J’ajoute une remarque sur l’alternative dont j’entends souvent parler : la densité.

La densité c’est la masse volumique d’une chose par rapport à une masse volumique de référence (eau, air…).

Comment on mesure une masse volumique ? En calculant ou mesurant le volume, l’étalement dans l’espace. Et ensuite, la masse ? Elle est obtenue en mesurant… le poids ! Qu’est-ce que le poids ? La force d’attraction vers le sol.

Dire que l’attraction est due à la densité, puisque la densité vaut par définition l’attraction vers le sol, c’est obtenir l’équation A = A.

La densité n’est qu’une propriété, comme le poids. Il est illusoire de vouloir remplacer une force / mécanisme (gravitation) par une propriété obtenue comme une conséquence de l’attraction gravitationnelle.
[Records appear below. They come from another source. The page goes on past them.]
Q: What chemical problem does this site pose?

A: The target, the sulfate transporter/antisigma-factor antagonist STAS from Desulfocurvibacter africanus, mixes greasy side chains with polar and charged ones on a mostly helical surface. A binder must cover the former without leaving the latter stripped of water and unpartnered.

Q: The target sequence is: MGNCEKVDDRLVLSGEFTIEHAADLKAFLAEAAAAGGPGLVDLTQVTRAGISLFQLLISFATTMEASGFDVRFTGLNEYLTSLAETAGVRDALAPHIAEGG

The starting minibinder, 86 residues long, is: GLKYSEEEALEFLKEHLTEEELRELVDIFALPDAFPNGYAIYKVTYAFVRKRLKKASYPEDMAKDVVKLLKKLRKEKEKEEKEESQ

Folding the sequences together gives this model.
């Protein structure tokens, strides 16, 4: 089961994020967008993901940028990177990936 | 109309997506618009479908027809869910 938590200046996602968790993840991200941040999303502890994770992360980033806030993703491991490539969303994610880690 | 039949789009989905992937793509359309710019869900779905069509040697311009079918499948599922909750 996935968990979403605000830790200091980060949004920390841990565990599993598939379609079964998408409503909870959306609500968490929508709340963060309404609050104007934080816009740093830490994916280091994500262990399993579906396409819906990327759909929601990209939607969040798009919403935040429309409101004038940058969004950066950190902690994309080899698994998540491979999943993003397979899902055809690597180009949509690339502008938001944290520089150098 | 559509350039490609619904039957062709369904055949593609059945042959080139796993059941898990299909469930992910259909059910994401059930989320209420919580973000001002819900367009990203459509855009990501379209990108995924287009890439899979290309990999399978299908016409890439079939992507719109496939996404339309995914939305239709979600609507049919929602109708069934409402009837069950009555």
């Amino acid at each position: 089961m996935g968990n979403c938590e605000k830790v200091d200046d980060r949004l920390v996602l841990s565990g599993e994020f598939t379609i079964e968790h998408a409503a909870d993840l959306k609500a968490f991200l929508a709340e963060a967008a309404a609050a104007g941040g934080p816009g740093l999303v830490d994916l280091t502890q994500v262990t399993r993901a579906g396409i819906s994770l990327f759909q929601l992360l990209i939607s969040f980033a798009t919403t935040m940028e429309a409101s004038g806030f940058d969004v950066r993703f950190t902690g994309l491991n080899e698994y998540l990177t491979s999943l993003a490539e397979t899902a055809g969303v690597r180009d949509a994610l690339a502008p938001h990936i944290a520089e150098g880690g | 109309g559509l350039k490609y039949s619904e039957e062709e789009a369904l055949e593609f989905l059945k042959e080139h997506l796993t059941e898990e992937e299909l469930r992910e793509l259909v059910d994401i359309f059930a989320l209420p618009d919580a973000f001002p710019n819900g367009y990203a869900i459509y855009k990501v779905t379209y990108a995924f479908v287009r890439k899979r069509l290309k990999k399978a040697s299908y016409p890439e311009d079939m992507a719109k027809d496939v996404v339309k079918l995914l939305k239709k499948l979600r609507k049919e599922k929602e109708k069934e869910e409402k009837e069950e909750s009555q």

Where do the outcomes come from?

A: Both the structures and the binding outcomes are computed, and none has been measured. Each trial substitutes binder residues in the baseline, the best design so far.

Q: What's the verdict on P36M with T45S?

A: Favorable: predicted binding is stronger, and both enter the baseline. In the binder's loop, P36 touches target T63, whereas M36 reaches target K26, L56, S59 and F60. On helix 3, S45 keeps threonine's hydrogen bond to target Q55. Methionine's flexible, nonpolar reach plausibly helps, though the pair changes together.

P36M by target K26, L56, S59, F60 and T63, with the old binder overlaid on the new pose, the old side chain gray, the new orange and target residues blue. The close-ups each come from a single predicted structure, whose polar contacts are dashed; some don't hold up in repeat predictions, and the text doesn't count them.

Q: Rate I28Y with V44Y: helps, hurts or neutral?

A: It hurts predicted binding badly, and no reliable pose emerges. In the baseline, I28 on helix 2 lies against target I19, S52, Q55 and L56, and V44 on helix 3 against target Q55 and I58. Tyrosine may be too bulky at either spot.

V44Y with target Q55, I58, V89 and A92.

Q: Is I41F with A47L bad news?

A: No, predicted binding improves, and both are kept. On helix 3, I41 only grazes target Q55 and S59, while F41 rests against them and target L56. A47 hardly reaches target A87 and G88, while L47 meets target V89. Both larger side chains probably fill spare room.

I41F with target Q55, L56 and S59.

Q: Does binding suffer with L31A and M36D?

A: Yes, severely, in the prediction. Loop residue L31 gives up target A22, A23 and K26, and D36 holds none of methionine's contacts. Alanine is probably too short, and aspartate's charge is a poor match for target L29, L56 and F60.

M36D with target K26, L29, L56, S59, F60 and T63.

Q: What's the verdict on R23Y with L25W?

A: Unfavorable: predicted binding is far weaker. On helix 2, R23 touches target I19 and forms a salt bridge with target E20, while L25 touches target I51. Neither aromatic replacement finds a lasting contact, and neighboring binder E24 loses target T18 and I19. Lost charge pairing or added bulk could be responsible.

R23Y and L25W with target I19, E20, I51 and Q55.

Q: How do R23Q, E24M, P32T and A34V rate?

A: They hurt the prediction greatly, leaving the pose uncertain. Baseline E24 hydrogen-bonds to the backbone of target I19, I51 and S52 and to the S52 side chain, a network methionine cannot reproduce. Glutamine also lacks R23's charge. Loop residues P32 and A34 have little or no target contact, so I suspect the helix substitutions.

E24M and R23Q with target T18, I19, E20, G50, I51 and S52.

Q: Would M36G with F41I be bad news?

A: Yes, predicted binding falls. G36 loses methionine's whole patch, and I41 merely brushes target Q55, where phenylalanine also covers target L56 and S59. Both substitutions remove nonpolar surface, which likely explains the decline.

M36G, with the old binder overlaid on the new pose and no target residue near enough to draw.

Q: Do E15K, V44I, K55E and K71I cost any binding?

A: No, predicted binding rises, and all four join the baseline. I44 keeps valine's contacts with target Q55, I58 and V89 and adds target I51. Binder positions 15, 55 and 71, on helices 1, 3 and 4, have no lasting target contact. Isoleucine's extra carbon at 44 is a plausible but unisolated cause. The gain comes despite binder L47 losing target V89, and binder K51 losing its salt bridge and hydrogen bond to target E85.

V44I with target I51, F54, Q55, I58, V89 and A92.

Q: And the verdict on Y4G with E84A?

La véritable problématique posée sans le savoir par les défenseurs de la densité contre la gravitation c’est en fait l’existence ou non d’une direction privilégiée, donc l’anisotropie de notre environnement. Une autre façon de poser le problème est de savoir si c’est l’existence de cette direction particulière haut/bas qui a placé la matière telle qu’elle est ou si c’est la matière elle-même par sa masse qui s’est organisée seule en créant la direction privilégiée vers le centre de gravité.